→ Task objective: Copy out word for word the line with "A to L at position 58, overlaid" and the lines that follow it in the listing below, up to the final one.

→ Source records:
=== Section Start ===

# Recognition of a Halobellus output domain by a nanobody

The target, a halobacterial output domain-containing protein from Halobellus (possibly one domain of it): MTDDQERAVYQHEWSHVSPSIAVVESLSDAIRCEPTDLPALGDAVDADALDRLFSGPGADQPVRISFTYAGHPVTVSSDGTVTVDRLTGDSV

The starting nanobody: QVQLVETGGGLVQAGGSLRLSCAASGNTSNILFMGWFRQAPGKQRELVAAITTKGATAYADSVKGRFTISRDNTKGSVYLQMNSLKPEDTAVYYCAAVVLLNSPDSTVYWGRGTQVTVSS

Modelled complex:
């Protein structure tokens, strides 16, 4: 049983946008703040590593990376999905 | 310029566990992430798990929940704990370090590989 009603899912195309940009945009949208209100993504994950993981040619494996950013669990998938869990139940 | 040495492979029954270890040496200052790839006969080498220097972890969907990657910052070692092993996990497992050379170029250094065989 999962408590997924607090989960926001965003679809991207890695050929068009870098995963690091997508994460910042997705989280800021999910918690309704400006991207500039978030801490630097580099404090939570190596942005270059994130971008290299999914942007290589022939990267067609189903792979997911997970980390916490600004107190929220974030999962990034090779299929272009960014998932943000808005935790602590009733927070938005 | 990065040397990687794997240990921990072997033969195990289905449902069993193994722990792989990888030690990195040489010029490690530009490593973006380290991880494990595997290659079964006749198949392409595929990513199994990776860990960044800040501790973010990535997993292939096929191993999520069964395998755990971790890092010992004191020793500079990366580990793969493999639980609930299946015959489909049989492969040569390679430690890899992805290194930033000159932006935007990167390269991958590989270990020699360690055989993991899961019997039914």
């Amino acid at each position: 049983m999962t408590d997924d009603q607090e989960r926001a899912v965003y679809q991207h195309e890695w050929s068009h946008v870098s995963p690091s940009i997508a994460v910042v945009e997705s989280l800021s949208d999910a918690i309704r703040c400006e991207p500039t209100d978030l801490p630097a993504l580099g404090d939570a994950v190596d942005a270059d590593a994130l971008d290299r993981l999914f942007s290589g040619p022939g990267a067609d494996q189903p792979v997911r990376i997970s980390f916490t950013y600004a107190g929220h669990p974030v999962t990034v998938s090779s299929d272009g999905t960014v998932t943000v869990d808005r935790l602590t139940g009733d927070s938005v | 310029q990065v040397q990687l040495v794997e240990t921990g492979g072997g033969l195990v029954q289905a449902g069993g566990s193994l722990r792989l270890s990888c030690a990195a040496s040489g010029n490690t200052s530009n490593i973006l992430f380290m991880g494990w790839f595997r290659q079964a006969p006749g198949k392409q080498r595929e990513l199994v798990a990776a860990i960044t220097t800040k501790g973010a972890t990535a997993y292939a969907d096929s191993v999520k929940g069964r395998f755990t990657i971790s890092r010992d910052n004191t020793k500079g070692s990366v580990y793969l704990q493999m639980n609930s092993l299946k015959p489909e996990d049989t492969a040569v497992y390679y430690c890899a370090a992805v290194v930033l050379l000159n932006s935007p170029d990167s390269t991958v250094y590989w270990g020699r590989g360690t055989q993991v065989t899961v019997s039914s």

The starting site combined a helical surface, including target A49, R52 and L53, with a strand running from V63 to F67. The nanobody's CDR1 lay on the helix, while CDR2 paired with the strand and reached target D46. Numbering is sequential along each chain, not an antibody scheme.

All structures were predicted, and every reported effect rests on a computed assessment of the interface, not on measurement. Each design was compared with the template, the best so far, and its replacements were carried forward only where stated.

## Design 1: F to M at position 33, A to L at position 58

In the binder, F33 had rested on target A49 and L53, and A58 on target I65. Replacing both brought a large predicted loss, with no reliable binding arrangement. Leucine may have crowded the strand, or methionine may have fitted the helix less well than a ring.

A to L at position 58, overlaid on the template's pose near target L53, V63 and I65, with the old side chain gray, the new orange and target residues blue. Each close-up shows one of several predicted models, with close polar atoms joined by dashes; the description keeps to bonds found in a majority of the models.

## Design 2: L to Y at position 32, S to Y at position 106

=== Section End ===

→ Written reply:
A to L at position 58, overlaid on the template's pose near target L53, V63 and I65, with the old side chain gray, the new orange and target residues blue. Each close-up shows one of several predicted models, with close polar atoms joined by dashes; the description keeps to bonds found in a majority of the models.

## Design 2: L to Y at position 32, S to Y at position 106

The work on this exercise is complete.